What to do
The word "beside" occurs in some of the lines below; copy each of those lines.

Dataset items:
____________

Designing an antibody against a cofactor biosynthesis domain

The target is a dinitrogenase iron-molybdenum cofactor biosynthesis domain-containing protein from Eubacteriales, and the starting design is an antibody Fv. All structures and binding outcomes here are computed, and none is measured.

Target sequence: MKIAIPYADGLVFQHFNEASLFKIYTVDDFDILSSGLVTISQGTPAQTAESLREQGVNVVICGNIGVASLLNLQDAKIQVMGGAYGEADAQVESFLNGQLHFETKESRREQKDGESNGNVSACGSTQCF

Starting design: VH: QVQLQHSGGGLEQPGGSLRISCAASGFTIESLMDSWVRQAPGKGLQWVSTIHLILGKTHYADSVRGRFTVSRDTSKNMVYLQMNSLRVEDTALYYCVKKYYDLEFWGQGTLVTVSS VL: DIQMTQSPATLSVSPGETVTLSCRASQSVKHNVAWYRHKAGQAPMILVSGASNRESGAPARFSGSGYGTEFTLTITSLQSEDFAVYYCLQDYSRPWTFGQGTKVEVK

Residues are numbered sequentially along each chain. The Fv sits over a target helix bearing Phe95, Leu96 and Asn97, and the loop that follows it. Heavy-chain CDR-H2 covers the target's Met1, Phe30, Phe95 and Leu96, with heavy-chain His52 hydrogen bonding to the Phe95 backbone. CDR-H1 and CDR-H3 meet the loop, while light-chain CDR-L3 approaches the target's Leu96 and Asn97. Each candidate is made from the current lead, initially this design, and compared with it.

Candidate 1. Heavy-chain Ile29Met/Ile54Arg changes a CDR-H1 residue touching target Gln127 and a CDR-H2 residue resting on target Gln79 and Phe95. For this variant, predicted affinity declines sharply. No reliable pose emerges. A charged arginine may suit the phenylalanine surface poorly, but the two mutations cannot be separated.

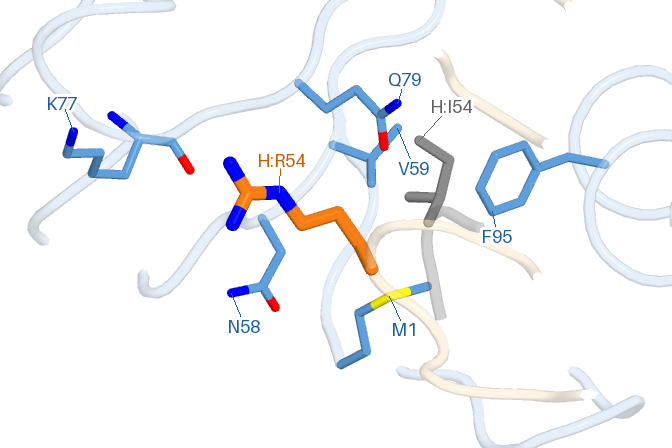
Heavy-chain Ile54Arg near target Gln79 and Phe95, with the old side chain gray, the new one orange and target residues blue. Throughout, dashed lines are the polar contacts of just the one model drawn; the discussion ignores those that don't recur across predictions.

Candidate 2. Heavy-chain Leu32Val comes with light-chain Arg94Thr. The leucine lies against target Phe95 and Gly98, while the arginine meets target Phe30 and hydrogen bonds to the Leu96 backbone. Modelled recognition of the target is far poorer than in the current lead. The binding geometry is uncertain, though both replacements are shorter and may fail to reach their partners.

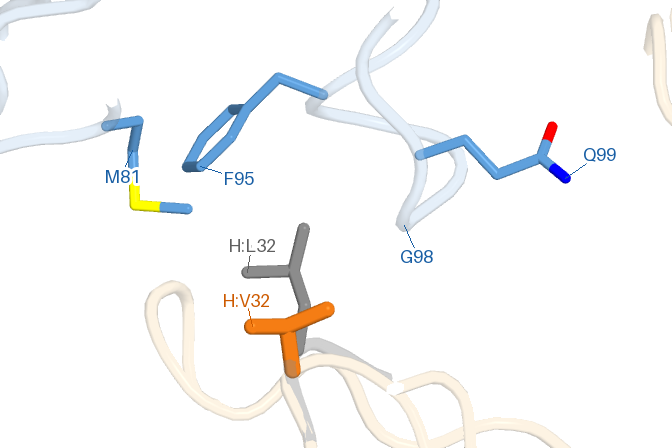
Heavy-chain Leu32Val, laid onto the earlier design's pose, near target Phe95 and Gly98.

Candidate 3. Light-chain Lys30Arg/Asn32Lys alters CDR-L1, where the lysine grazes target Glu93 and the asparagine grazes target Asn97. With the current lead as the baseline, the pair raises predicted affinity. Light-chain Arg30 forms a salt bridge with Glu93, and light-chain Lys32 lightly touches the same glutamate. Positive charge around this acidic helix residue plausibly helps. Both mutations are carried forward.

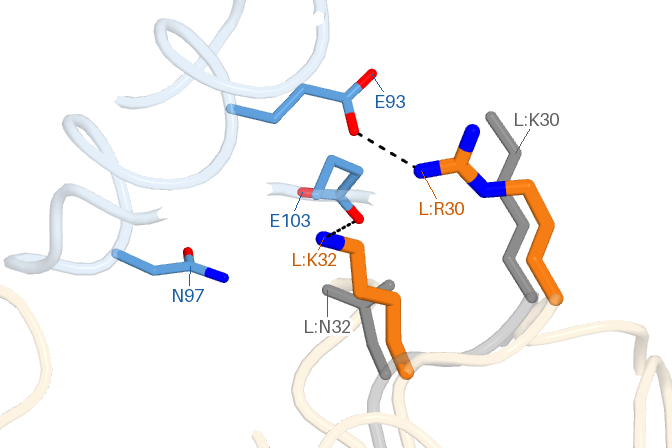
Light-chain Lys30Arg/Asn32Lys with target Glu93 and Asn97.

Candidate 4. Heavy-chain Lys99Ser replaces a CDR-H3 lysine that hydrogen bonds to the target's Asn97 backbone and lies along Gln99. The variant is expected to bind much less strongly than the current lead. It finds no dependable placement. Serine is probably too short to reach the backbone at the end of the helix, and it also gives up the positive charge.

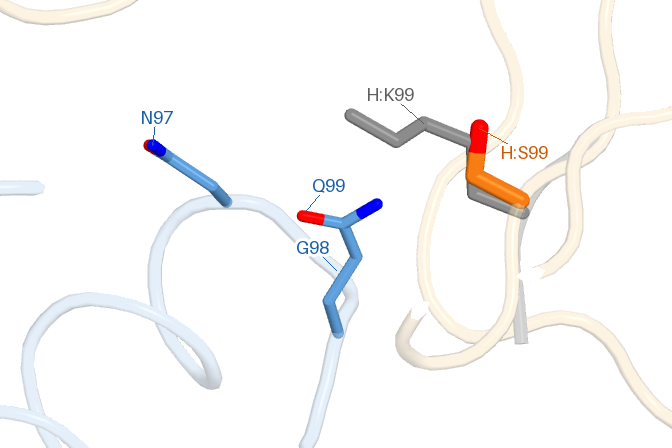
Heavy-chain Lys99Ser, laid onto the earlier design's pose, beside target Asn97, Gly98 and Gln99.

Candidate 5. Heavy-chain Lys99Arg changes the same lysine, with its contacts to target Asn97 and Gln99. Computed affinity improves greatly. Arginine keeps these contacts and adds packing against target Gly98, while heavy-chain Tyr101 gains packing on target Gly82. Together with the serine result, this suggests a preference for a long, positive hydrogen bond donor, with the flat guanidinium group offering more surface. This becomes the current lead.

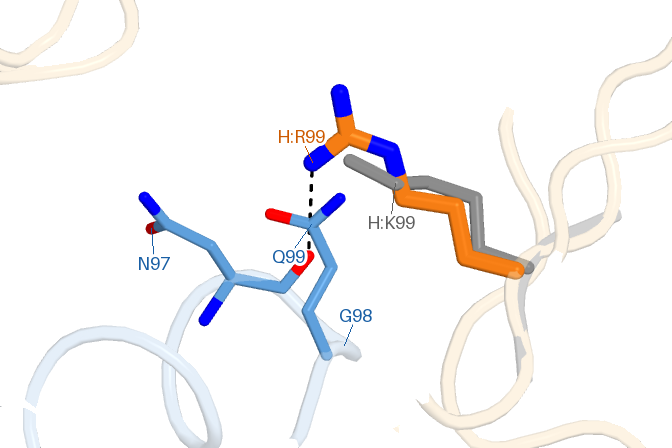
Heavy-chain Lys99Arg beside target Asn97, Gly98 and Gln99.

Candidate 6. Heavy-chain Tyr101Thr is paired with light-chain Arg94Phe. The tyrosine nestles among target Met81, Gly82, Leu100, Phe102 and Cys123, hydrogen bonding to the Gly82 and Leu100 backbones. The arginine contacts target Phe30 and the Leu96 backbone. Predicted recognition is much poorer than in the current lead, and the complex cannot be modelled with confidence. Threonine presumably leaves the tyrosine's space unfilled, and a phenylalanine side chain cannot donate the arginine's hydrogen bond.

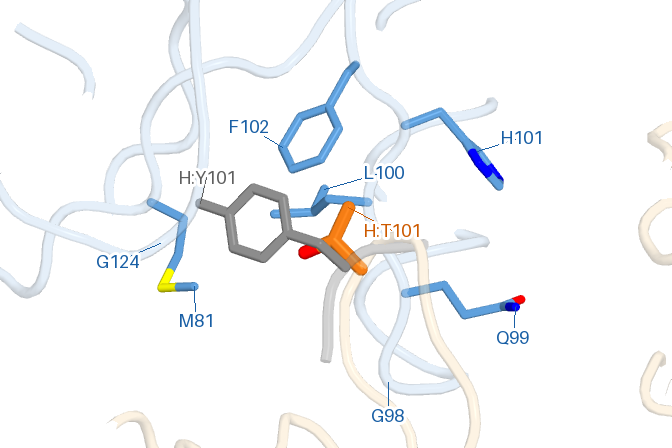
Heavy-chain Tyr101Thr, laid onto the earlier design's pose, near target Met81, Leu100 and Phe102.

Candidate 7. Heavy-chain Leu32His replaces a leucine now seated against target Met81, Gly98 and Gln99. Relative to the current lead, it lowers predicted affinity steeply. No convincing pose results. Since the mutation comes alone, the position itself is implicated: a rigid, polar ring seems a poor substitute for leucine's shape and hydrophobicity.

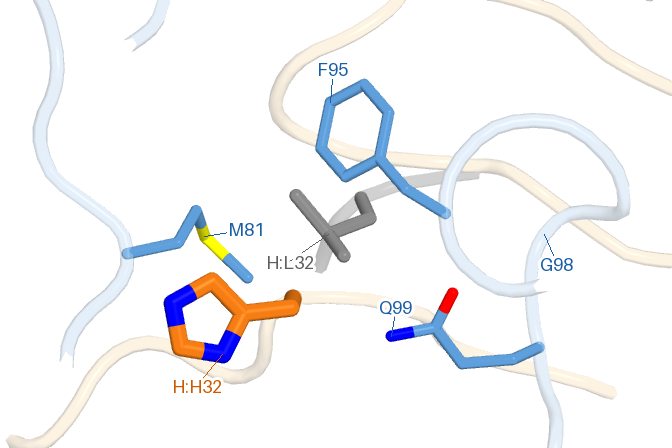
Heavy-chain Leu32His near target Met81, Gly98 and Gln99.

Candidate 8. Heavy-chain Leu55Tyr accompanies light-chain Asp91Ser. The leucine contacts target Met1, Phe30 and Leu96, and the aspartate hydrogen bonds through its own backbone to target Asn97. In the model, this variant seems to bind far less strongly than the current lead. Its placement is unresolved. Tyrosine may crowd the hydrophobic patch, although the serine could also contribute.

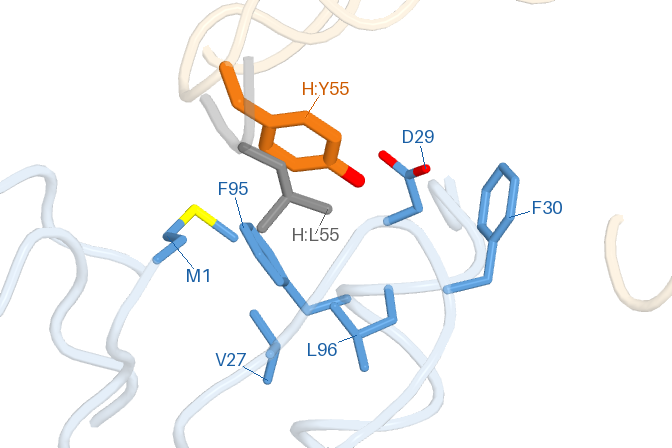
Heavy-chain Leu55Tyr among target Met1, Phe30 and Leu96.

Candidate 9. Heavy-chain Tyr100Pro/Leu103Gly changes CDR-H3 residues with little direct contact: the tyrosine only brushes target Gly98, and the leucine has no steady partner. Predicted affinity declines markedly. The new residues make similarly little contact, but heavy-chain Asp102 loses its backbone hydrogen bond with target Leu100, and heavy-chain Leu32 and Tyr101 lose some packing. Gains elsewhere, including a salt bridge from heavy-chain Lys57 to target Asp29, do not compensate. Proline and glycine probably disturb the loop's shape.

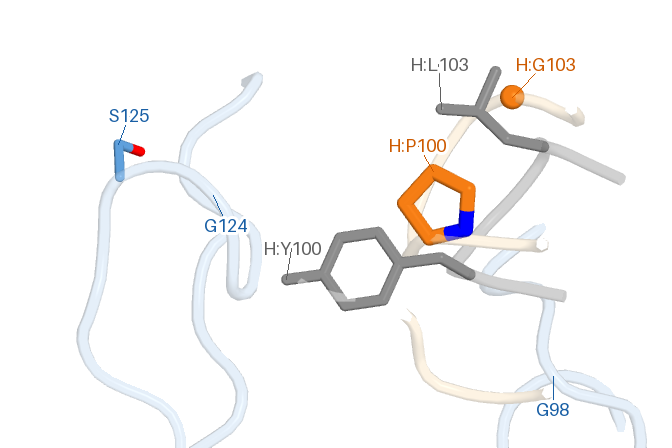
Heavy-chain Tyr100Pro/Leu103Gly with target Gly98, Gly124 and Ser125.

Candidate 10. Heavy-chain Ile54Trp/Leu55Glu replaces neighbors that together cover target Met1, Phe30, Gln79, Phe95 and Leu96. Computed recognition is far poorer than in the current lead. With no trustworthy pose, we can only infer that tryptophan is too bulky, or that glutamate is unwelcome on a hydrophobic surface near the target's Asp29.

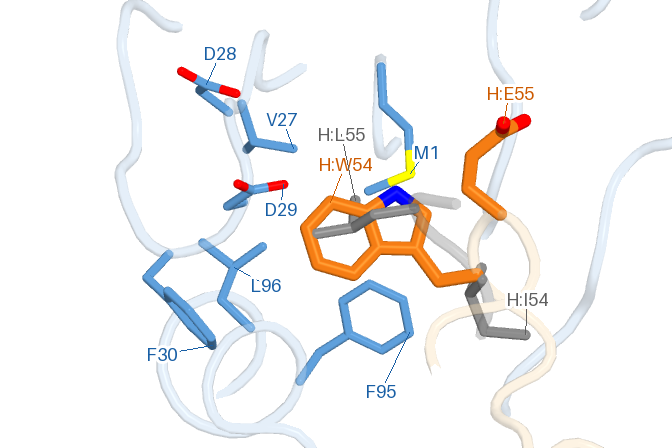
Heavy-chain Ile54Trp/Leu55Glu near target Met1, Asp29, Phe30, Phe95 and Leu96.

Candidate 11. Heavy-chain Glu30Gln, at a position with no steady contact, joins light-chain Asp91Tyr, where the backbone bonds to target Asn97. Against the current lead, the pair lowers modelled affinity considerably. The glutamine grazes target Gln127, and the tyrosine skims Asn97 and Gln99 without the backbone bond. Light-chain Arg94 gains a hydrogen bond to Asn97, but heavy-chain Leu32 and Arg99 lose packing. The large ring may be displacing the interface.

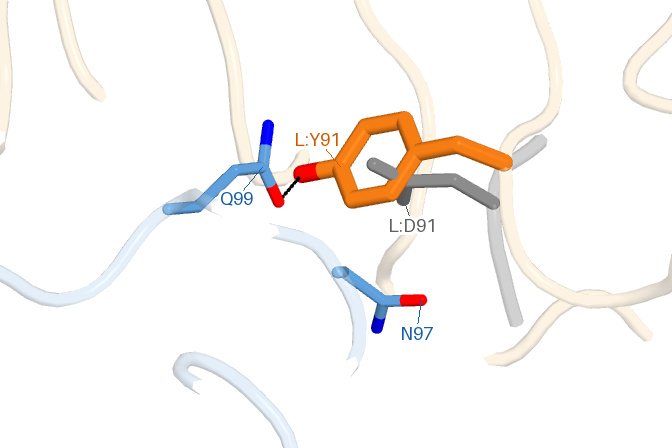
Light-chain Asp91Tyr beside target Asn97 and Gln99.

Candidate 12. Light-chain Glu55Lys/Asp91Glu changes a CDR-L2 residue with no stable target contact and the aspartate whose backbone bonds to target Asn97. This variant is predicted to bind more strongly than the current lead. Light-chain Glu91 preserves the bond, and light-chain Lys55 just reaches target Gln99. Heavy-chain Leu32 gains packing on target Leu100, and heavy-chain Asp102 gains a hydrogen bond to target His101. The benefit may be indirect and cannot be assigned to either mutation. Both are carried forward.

____________

Response to this exercise
Heavy-chain Lys99Ser, laid onto the earlier design's pose, beside target Asn97, Gly98 and Gln99.
Heavy-chain Lys99Arg beside target Asn97, Gly98 and Gln99.
Light-chain Asp91Tyr beside target Asn97 and Gln99.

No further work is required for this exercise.